Raymond Hoyt "Ray" Thornton, Jr. (* July 16, 1928 in Conway, Arkansas) is an American lawyer and politician. Between 1973 and 1979 he represented the fourth and from 1991 to 1997, the second election district of the state of Arkansas in the U.S. House of Representatives.

Career

Ray Thornton attended the public schools in Leola and Sheridan in Grant County. From 1945 to 1947 he studied at the University of Arkansas and then to 1950 at Yale University. Then he started at the University of Texas with a law degree. The study was interrupted by the Korean War, attended the Thornton as an officer in the U.S. Navy. After the war, he finished his law studies and was admitted in 1956 as a lawyer. Then he started in Sheridan and Little Rock to work in his new profession. Between 1956 and 1957 he was also deputy district attorney in Pulaski and Perry County.

Thornton joined the Democratic Party. From 1969 to 1970 he was member of a commission to revise the constitution of Arkansas. After that, he was from 1971 to 1973 as Attorney General Attorney General of his state. 1972 Thornton was elected as a candidate of his party in the fourth district of Arkansas in the U.S. House of Representatives in Washington. There he took over from the January 3, 1973 David Pryor. After two elections Thornton could implement his mandate in Congress until January 3, 1979. In 1978, he opted not to run again. Instead, he applied unsuccessfully within his party for nomination for election to the U.S. Senate.

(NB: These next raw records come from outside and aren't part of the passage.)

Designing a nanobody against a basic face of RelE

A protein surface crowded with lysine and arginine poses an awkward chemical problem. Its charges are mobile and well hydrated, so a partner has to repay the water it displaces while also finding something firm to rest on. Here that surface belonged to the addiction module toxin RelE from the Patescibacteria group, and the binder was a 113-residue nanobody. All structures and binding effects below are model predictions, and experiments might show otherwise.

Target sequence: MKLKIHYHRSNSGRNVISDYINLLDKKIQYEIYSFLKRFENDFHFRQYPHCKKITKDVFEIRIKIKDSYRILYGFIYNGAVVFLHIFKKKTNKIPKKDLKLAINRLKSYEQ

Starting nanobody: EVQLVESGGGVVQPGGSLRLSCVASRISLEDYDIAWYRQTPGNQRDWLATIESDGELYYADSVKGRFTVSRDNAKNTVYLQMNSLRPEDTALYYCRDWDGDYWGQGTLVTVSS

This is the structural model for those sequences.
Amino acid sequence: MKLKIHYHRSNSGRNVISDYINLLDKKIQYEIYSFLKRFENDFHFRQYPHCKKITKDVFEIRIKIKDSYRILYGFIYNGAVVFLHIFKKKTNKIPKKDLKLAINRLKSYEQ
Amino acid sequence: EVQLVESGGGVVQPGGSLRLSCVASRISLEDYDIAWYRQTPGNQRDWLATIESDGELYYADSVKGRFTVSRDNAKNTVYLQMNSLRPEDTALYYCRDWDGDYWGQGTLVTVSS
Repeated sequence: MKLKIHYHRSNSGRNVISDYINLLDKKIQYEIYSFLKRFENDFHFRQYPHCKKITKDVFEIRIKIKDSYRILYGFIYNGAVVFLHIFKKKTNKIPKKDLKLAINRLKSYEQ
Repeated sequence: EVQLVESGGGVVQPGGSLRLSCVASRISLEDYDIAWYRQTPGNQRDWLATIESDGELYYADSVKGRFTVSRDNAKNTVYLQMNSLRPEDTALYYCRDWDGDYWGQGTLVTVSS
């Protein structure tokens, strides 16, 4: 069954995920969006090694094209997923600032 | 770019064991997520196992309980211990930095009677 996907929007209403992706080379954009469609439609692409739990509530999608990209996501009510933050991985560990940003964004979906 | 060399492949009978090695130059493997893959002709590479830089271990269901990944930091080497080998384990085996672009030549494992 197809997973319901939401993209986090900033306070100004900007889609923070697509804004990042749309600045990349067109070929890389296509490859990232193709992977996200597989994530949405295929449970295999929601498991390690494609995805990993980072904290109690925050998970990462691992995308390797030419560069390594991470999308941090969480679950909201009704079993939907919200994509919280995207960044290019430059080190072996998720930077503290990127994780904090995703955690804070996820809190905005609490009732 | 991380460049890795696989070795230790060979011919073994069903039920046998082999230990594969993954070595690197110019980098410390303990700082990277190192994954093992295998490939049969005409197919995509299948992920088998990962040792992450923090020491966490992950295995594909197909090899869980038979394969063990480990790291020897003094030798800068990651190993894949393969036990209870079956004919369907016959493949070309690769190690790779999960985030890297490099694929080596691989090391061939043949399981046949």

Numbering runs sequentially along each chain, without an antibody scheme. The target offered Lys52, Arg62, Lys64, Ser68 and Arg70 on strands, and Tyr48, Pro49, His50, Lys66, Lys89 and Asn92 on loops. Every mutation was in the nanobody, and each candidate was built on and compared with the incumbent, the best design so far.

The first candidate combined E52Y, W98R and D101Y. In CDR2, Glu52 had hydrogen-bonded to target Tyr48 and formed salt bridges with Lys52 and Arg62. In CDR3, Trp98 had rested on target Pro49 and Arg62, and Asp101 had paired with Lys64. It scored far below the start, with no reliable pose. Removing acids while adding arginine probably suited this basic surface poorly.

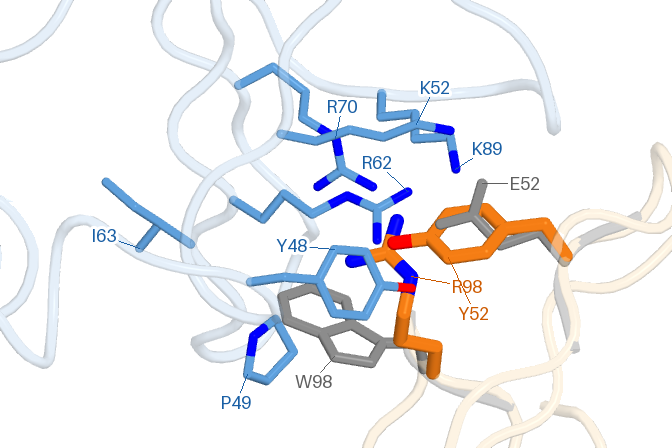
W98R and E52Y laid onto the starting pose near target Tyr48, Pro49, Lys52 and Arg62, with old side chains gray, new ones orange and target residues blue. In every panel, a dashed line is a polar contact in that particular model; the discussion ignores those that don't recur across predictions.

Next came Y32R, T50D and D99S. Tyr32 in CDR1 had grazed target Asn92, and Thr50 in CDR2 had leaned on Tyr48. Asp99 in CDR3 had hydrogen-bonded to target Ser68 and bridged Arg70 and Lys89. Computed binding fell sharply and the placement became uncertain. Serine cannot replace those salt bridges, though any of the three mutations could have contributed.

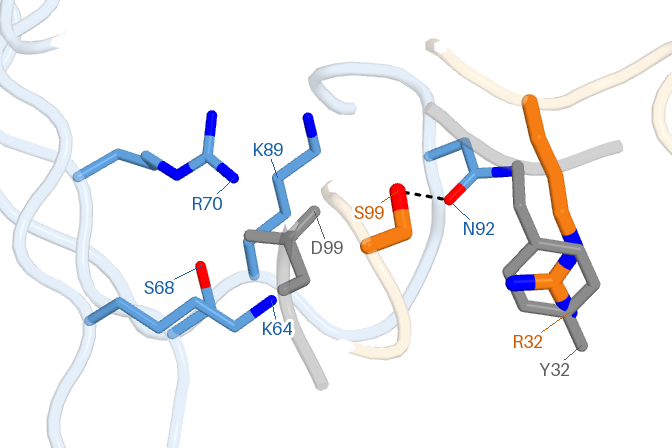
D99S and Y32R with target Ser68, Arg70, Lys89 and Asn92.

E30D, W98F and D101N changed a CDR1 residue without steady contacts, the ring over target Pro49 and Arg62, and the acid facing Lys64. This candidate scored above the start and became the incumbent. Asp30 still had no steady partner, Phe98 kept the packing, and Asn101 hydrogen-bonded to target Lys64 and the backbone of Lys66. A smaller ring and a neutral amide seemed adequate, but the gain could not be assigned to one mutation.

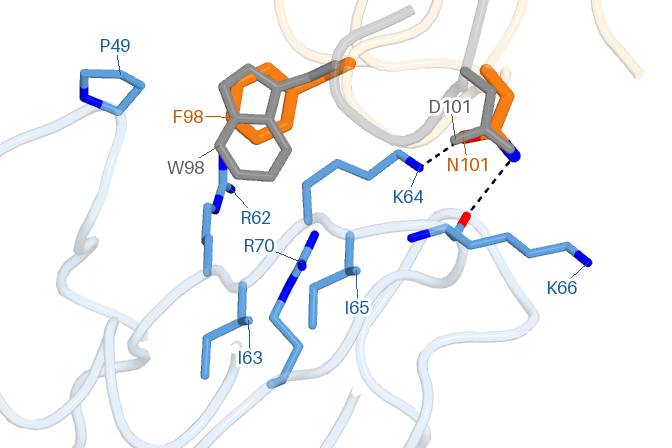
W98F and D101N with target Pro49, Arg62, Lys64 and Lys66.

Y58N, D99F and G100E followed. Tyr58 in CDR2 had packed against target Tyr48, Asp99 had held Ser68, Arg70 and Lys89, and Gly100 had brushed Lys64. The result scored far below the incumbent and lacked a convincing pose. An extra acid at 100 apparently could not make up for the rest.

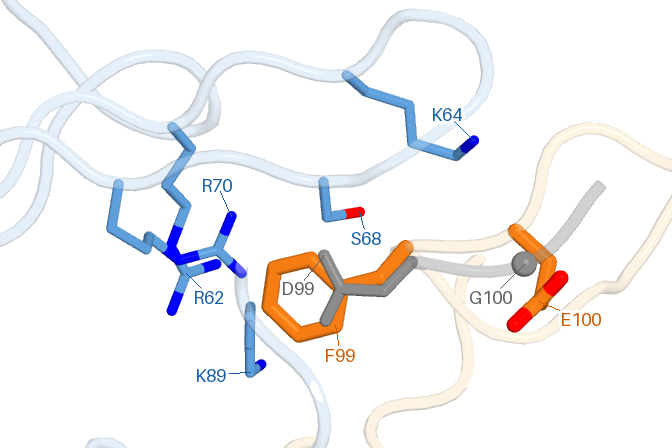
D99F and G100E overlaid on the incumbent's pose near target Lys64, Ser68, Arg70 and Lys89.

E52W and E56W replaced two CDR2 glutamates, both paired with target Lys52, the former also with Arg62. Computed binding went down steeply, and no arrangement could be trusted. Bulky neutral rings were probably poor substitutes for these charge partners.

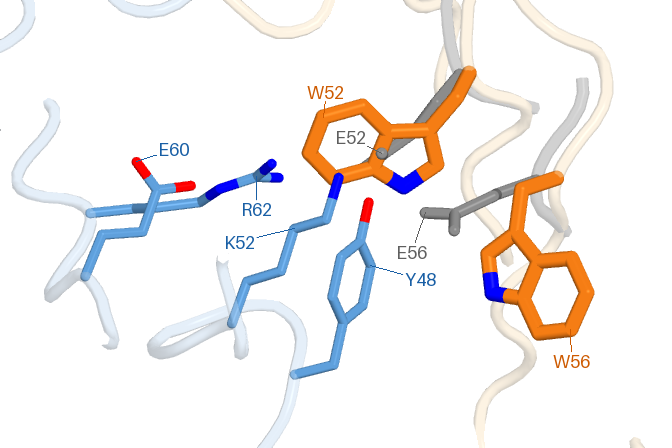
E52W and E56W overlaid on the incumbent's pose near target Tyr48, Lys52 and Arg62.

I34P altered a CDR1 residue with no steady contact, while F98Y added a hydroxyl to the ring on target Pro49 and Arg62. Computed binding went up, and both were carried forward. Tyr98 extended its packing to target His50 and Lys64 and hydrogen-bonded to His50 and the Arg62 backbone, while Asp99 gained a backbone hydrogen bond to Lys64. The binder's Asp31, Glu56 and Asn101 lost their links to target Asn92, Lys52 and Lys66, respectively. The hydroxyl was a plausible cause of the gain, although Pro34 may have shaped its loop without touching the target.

In the years 1979 to 1980 Thornton was on the board of the Ouachita Baptist University and Henderson State University Joint Committee. Thereafter, he served from 1980 to 1984 as president of the Arkansas State University. He practiced the same function from 1984-1990 at the University of Arkansas.

In 1990, Thornton was elected to Congress again in the second district of Arkansas, where he Tommy F. Robinson replaced on January 3, 1991. After two re- election he was able to complete a total of three legislative sessions in the House of Representatives. Two days before the expiration of his last term, he resigned on 1 January 1997, after he had renounced in 1996 to another candidacy and a judge of the Arkansas Supreme Court had been appointed. This office he held between 1997 and 2005. In 2009, Thornton was Chairman of the Arkansas Lottery Commission.